Bleg: Suggestions for Book Titles

I’m currently writing Compulsory Voting: For and Against with Lisa Hill. After that, though, I’m doing another single-authored book. My working title when I sent the proposal to the publisher was The Politics of Voting: Competence and the Right to Rule, but that’s a bit boring. They’d like something more provocative.

Here are some of the general conclusions of the book:

  1. Democracy is not inherently just.
  2. For most people, the political liberties are not all that valuable.
  3. Exercising the political liberties in fact tends to corrupt us and tends to turn us into civic enemies.
  4. It is a vile, contemptible fact about human beings that we associate political power with dignity.
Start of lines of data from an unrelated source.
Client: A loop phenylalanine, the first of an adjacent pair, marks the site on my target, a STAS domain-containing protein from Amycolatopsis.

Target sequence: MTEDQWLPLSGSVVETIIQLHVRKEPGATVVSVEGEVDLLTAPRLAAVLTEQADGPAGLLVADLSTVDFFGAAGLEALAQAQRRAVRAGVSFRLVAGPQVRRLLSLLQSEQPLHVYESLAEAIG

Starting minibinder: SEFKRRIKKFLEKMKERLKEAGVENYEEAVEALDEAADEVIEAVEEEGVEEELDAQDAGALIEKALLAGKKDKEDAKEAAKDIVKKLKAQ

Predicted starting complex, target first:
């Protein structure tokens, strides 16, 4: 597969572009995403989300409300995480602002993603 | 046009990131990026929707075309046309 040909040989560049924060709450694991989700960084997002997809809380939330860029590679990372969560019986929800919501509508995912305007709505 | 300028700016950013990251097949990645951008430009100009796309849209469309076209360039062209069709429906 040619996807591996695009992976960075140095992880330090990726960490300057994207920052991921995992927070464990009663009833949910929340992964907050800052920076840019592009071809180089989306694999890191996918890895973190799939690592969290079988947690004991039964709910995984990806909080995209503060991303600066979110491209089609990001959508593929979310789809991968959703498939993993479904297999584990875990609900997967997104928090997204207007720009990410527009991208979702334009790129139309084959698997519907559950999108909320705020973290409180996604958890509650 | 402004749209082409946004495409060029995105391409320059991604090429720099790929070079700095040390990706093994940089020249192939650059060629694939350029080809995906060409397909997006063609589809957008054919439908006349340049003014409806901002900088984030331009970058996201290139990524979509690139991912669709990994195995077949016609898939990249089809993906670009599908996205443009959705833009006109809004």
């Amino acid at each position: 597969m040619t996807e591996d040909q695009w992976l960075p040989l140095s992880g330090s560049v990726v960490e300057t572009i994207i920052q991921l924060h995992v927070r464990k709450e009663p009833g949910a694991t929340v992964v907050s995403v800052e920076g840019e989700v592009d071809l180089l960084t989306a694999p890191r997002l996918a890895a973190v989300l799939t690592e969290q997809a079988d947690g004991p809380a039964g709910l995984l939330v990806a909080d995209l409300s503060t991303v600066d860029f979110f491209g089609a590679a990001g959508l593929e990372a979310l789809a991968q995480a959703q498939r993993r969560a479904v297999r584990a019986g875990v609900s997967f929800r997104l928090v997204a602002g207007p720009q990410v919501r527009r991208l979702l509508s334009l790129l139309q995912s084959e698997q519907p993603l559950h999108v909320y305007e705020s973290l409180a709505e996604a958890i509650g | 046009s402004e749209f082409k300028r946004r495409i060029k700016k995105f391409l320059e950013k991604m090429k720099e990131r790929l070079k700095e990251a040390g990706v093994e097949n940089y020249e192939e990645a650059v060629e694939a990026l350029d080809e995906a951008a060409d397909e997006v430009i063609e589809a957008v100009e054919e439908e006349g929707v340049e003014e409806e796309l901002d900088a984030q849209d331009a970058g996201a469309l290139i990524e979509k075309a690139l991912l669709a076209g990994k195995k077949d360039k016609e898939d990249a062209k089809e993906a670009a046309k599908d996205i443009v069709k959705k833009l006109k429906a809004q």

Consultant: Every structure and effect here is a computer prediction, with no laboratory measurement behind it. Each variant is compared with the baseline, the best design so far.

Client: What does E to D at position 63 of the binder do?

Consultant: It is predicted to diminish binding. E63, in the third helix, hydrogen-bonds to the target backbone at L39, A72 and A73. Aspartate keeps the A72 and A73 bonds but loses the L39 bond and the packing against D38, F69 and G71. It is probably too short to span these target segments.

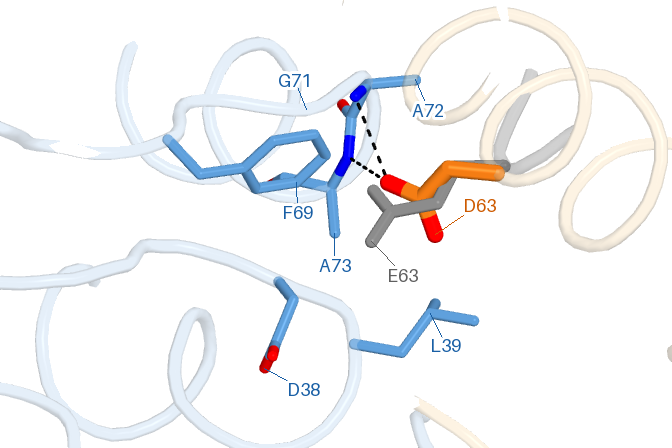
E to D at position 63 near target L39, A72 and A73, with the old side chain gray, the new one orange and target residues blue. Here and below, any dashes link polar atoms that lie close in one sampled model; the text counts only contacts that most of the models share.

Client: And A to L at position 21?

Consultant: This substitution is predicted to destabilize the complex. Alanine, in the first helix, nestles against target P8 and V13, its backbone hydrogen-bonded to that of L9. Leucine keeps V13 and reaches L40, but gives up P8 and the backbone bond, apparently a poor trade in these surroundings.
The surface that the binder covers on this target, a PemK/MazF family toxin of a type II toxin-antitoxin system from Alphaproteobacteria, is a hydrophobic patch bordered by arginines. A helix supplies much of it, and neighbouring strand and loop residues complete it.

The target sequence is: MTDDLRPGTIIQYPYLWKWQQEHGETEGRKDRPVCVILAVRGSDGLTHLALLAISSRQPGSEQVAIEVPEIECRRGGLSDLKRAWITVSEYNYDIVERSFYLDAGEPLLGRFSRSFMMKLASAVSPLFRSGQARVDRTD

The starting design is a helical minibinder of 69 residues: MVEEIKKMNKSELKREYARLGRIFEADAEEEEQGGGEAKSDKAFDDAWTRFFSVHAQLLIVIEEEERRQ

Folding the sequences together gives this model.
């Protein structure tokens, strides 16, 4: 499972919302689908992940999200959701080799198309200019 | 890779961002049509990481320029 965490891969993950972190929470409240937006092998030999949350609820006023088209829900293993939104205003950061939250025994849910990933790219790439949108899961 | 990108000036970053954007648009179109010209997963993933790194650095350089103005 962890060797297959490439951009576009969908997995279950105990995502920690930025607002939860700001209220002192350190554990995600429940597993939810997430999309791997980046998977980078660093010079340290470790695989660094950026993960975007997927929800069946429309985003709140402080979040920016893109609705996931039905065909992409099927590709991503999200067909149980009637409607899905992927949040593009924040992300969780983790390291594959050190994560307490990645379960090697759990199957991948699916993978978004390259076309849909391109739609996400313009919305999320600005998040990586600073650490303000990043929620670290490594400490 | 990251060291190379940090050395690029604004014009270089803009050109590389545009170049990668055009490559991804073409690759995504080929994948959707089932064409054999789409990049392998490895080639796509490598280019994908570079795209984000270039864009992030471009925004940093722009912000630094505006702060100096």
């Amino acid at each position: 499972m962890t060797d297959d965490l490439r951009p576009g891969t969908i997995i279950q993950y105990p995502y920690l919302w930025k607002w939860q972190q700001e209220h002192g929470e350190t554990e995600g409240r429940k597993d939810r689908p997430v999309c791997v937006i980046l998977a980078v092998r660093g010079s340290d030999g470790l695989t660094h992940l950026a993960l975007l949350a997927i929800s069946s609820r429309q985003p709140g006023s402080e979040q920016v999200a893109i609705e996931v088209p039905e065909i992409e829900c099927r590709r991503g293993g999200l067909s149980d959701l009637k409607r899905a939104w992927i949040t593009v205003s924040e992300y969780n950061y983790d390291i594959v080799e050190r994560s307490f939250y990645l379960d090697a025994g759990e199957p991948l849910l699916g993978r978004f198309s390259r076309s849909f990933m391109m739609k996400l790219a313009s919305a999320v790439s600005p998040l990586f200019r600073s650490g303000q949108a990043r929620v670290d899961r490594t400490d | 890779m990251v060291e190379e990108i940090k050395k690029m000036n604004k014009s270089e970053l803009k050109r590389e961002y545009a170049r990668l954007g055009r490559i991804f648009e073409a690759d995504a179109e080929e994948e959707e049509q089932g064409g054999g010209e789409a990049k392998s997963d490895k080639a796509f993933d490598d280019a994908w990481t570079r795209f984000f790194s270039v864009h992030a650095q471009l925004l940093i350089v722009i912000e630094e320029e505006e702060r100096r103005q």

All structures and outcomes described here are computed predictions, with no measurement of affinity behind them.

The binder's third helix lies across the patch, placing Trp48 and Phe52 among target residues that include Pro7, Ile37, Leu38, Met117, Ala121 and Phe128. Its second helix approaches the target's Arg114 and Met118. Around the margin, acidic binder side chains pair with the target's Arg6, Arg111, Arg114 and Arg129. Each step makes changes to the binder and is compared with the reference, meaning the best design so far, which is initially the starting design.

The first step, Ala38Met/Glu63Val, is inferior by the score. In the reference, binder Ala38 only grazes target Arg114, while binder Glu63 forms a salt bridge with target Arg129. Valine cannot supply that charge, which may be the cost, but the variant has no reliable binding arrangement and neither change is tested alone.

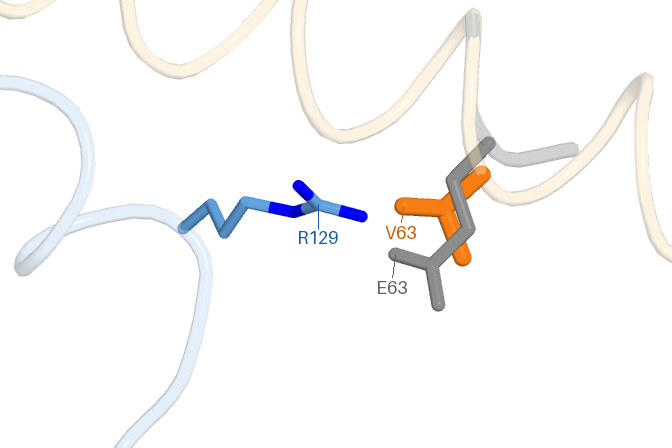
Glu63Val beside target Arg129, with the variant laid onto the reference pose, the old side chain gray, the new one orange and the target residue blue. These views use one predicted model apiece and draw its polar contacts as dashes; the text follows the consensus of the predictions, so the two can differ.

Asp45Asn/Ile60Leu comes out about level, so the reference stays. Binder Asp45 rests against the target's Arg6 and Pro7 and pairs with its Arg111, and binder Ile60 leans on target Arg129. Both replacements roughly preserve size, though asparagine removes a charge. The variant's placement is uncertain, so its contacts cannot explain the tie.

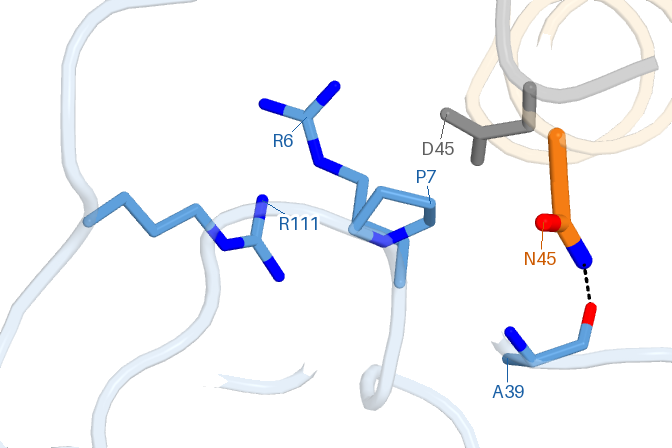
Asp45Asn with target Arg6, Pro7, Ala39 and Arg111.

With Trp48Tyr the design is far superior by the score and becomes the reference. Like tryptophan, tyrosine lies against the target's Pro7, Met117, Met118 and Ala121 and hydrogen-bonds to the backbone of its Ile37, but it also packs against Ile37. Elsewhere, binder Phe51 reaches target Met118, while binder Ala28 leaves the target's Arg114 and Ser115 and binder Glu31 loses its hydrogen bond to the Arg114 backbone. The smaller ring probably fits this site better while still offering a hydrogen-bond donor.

Rawls and other philosophers who try to ground equal political liberties on these kinds of arguments are in fact valorizing human vice.
  5. We each have a right not to be subject to incompetent political decision-making or to political decisions made in bad faith. (Call this the Competence Principle.)
  6. Epistocracy is compatible with public reason liberalism.
  7. To comply with 5, we have a choice: We can greatly constrain the scope of government power, but stay democratic, or we can have a more expansive government, but must constrain democracy and partially replace it with an epistocracy.

I’m tempted to call the book Civic Enemies: A Theory of Democracy, or perhaps Civic Enemies with a different subtitle. Any suggestions? (If I use your suggestion, I’ll be sure to credit you.)